HealthPREMIUM

Western Cape seeks closer ties with private healthcare sector

Think-tank set up to make better use of the resources available in the province

Western Cape MEC for health and wellness Mireille Wenger.  File photo: MISHA JORDAAN/GALLO IMAGES
Western Cape MEC for health and wellness Mireille Wenger. File photo: MISHA JORDAAN/GALLO IMAGES

The Western Cape health department has set up a think-tank to find ways to use the private sector to improve care for state patients, with potential projects ranging from improving access to high-tech scans to providing chronic medicines at more convenient locations.

The initiative aims to make better use of the resources available in the province and will draw on the experience the department gained contracting with the private sector during the Covid-19 pandemic, said Western Cape MEC for health and wellness Mireille Wenger.

The Western Cape drew up detailed contracts with private hospitals to be used if public hospitals were to run out of beds.

“To meet both the immediate and long-term needs of our residents, we need the public and private sectors, alongside academic experts, to work together to find smarter, more efficient ways to deliver quality care,” said Wenger.

The think-tank includes representatives from private hospitals, laboratories, pharmacy groups, medical schemes, academic institutions and the provincial health department. Its work will run independently of the national department of health’s push for National Health Insurance (NHI), said Wenger.

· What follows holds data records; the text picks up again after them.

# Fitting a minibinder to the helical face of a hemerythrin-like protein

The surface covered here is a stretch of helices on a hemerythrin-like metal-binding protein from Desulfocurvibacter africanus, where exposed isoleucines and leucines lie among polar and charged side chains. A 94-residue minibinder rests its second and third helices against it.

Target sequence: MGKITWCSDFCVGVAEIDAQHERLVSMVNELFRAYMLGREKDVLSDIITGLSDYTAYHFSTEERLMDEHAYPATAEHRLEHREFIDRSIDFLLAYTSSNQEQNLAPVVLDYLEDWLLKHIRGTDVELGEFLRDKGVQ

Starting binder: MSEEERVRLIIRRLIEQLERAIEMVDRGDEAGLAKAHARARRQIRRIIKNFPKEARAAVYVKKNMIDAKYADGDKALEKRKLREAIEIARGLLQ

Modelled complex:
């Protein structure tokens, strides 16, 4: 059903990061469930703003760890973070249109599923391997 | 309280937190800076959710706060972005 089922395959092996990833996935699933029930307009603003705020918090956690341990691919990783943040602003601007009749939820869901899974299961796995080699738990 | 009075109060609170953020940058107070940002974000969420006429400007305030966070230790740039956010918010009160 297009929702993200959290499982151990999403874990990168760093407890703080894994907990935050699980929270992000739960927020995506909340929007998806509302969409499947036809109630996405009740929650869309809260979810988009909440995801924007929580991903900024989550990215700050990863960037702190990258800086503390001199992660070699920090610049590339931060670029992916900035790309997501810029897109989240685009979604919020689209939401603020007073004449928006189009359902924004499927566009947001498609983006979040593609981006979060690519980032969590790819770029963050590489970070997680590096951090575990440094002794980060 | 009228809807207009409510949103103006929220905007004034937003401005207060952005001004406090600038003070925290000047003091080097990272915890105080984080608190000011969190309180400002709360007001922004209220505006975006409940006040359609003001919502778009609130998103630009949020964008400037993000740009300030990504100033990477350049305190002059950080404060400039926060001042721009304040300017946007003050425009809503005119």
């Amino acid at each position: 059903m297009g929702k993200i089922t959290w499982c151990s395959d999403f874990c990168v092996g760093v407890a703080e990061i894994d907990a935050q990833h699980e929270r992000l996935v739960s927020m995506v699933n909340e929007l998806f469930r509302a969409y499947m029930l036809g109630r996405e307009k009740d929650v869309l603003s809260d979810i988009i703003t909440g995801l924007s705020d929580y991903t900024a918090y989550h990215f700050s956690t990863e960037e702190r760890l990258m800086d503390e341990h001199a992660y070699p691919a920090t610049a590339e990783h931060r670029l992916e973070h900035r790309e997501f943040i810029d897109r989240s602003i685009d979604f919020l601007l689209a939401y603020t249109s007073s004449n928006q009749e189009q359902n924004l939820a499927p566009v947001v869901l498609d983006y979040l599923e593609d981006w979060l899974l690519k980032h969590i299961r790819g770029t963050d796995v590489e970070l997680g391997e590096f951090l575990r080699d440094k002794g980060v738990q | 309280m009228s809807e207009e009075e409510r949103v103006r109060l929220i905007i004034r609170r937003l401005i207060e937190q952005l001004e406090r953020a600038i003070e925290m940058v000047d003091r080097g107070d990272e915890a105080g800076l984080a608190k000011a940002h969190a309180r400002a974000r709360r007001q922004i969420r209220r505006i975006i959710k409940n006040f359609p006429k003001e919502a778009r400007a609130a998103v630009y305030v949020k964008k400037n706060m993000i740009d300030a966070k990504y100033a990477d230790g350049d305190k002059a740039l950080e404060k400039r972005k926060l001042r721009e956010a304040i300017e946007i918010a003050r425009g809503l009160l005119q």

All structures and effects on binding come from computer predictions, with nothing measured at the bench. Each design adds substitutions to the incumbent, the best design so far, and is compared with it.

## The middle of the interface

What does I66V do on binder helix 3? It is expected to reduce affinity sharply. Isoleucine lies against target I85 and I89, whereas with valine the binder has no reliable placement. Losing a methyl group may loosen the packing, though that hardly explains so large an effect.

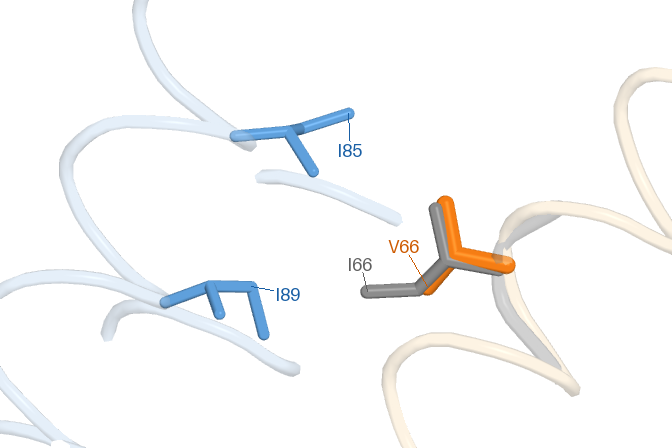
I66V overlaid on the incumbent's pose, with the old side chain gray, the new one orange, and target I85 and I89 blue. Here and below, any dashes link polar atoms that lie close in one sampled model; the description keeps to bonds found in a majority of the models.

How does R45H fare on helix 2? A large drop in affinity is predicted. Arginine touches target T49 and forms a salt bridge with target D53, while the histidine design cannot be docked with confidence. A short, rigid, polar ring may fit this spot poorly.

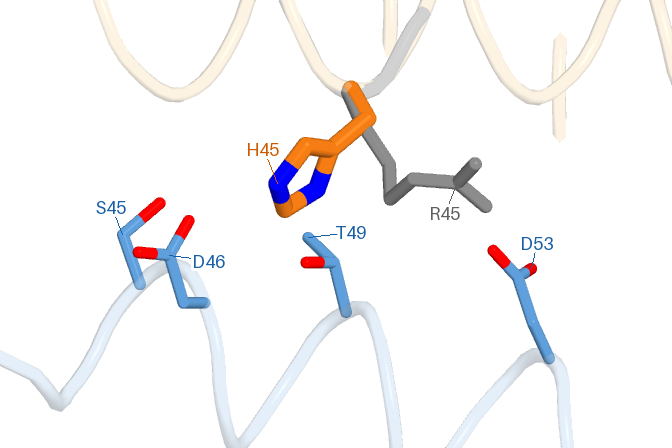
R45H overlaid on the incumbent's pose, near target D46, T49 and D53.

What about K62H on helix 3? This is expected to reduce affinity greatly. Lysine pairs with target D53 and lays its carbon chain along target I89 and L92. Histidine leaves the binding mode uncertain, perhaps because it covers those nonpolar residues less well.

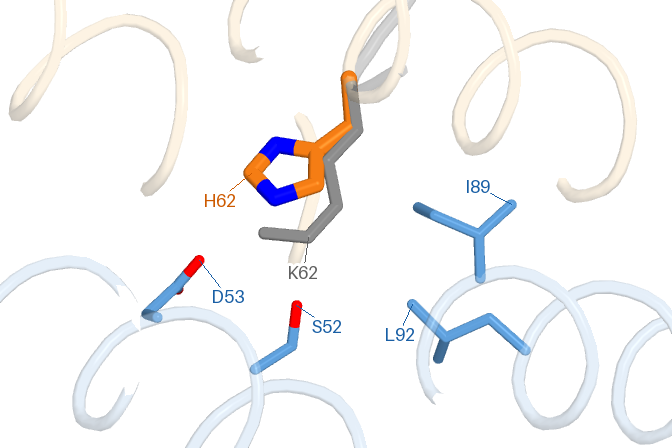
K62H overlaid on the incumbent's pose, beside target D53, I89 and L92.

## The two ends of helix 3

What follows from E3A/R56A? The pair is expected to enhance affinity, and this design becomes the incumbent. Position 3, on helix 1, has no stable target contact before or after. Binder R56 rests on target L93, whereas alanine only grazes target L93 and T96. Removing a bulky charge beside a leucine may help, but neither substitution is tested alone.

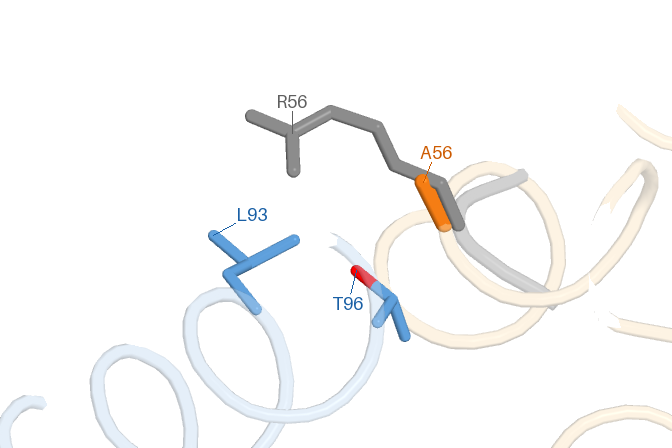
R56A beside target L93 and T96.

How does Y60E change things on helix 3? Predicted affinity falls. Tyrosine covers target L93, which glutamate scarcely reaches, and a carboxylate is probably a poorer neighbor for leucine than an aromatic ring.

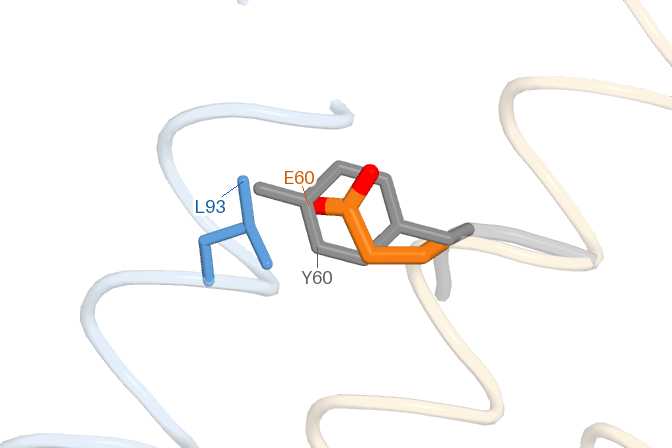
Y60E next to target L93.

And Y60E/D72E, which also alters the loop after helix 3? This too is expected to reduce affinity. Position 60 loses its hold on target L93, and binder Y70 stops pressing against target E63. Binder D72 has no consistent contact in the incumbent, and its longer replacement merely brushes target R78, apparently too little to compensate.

“NHI as it is currently conceived — if it does proceed — will probably take a very long time. That is why we’re making this big push to make sure that more people can have access to good quality care [now],” she said.

NHI as it is currently conceived — if it does proceed — will probably take a very long time. That is why we’re making this big push to make sure that more people can have access to good quality care now.

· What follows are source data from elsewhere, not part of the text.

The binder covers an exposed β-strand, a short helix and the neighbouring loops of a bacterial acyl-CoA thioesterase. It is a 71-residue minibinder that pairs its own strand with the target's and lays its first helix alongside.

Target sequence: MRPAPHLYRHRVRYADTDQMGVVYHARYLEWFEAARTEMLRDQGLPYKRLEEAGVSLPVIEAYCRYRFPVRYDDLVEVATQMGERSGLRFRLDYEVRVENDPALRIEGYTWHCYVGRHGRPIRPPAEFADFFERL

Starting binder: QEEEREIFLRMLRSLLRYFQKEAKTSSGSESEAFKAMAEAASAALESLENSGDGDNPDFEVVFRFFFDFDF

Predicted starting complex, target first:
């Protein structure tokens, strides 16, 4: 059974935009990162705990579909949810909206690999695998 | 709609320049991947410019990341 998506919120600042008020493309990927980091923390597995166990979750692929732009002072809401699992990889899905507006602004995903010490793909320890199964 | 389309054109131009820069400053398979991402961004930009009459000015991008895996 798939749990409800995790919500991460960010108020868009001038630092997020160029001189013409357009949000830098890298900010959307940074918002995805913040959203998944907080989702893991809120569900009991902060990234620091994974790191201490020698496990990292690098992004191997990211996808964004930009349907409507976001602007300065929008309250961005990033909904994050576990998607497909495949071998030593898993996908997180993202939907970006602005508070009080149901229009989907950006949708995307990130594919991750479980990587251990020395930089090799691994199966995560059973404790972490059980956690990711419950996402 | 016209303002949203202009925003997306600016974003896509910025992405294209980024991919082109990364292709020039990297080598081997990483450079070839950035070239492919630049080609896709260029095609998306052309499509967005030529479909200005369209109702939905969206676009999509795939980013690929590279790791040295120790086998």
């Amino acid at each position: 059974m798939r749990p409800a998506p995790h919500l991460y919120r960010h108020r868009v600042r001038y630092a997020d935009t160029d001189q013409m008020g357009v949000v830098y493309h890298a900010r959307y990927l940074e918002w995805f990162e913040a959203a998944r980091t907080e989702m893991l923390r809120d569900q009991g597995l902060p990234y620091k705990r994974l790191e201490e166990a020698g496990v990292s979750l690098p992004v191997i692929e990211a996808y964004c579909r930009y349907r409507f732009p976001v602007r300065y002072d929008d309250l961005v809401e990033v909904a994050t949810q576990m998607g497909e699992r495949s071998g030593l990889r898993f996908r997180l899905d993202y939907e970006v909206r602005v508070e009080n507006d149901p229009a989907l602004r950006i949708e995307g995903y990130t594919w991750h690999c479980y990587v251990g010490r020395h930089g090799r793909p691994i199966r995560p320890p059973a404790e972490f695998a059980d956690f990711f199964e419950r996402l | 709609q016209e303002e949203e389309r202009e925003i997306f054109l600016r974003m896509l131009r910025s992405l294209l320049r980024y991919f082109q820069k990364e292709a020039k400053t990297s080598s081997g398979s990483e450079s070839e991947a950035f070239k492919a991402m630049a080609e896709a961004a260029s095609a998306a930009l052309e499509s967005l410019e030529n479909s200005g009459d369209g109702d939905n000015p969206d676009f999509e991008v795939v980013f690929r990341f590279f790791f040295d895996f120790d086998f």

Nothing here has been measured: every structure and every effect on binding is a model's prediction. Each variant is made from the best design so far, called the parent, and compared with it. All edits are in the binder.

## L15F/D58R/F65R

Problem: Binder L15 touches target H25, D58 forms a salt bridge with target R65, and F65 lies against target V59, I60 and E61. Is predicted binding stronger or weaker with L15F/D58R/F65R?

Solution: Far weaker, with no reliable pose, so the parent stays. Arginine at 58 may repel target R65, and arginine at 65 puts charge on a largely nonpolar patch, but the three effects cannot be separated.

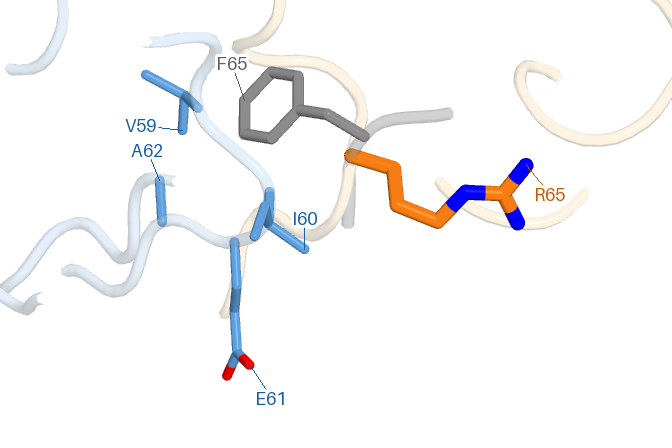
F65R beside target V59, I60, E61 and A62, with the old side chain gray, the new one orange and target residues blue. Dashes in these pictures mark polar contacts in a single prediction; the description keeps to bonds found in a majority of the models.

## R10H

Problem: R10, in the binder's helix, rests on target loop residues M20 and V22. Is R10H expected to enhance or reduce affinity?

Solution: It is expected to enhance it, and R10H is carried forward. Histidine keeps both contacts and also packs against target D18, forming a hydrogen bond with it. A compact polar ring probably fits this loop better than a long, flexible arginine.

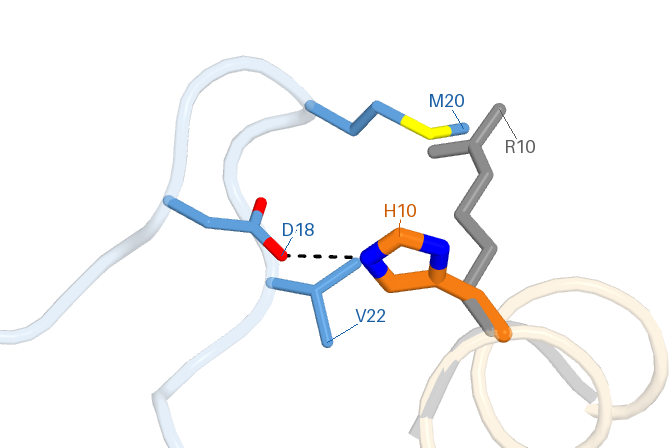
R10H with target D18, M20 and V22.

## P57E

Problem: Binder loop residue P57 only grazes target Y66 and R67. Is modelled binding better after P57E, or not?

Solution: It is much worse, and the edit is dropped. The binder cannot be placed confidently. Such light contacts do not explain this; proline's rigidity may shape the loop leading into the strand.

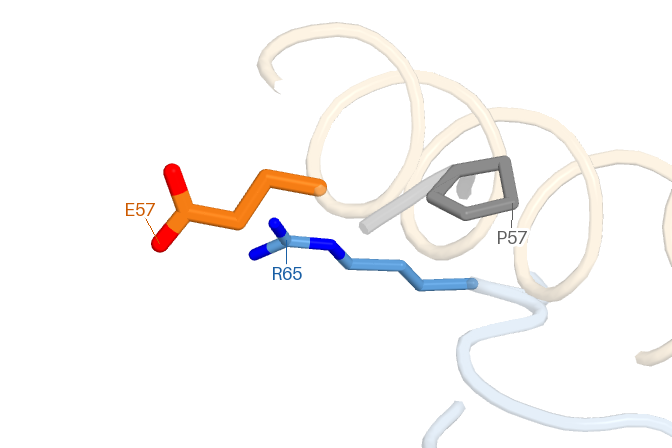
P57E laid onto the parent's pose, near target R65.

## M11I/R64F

—  Mireille Wenger,  Western Cape MEC for health and wellness

NHI is the ANC’s controversial plan for universal health coverage, and aims to ensure all eligible patients are provided with services that are free at the point of delivery. Its first piece of enabling legislation — the NHI Act — was signed into law by President Cyril Ramaphosa in May 2024, but has yet to be brought into effect.

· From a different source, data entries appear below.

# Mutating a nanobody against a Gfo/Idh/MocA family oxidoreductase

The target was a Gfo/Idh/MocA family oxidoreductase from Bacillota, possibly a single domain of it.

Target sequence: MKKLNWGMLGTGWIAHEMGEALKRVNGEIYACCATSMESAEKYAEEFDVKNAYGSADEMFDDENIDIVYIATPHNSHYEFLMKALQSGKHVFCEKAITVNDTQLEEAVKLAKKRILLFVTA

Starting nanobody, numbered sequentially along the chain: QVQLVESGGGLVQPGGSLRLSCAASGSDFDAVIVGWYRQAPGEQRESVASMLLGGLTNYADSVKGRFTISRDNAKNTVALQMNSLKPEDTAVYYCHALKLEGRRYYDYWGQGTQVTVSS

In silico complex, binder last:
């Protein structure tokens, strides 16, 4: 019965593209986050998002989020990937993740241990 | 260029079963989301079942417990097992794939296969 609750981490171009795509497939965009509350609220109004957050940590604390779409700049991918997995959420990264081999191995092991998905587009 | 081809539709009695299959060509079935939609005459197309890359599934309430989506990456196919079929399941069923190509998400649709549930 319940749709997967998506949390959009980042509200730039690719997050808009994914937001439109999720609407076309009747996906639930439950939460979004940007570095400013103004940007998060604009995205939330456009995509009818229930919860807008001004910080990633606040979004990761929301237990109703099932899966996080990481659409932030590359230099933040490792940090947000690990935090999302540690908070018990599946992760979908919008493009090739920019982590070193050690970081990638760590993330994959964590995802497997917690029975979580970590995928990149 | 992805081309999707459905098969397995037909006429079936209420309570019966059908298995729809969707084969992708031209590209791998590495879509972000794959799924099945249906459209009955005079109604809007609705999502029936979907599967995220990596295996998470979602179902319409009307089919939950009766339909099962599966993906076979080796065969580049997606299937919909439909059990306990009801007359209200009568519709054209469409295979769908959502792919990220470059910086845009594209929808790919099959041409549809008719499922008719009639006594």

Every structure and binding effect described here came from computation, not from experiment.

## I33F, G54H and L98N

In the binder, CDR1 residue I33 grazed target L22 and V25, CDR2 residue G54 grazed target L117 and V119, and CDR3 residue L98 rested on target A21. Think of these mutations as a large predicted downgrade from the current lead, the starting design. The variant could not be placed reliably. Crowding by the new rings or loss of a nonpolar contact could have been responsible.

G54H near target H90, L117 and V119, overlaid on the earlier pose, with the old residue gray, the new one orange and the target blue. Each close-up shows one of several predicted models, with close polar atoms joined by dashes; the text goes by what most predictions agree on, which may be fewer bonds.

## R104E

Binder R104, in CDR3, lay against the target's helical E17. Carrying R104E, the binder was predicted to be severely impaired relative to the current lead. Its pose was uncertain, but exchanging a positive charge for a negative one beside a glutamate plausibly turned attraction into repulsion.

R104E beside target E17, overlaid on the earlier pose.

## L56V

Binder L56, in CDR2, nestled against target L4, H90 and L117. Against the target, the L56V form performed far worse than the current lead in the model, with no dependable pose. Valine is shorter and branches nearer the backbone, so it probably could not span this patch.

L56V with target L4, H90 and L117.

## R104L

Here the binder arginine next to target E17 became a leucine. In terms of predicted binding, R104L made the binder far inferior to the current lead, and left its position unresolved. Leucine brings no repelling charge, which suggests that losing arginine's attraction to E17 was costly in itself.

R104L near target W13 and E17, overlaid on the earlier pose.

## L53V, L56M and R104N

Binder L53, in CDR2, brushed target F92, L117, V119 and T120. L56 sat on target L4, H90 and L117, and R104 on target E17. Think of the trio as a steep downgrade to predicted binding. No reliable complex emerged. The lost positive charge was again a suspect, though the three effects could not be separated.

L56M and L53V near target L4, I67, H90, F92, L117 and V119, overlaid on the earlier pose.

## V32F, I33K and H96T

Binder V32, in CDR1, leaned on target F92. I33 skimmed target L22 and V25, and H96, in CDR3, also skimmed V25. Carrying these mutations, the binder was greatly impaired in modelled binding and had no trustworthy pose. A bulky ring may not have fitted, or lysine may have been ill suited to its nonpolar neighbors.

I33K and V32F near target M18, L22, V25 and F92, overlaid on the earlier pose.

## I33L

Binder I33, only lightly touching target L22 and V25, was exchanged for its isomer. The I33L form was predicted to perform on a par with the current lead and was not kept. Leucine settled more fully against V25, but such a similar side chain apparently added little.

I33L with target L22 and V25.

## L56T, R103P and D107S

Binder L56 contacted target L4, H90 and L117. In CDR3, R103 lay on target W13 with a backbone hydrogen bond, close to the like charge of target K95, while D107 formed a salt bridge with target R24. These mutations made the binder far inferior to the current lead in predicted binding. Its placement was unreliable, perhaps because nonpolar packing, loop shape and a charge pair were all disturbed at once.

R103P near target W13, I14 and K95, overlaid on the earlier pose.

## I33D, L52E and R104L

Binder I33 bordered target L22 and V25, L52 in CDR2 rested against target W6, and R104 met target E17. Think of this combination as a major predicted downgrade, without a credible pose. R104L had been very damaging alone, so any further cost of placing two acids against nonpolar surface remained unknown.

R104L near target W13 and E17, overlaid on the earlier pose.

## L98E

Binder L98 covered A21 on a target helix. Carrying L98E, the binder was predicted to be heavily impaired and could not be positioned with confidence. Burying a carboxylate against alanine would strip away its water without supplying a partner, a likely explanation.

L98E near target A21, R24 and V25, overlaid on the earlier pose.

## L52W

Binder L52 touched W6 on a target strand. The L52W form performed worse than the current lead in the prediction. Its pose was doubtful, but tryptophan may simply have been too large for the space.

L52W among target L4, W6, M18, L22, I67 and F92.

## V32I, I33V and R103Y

The DA-led Western Cape is the only province that voted against the NHI Bill when it was before parliament’s national council of provinces. While it has not taken legal action against the NHI Act, it has opposed draft regulations for the governance structure of the NHI Fund, released for public comment by health minister Aaron Motsoaledi in March, saying the act poses a risk to the functioning of the provincial health system.

The think-tank is exploring a range of initiatives that could improve patient care including a project that would enable public sector patients to receive specialised medical equipment and diagnostic imaging at private facilities.

Many patients, especially those living in rural areas, have to travel far for CT or MRI scans. If patients were able to obtain scans closer to home, it would reduce unnecessary travel and reduce expenditure on planned patient transport, which currently runs to R117m a year.

Discussion is under way with private sector pharmacies to expand the Western Cape’s chronic medicine dispensing programme into corporate and independent pharmacies, said the department’s COO, Saadiq Kariem.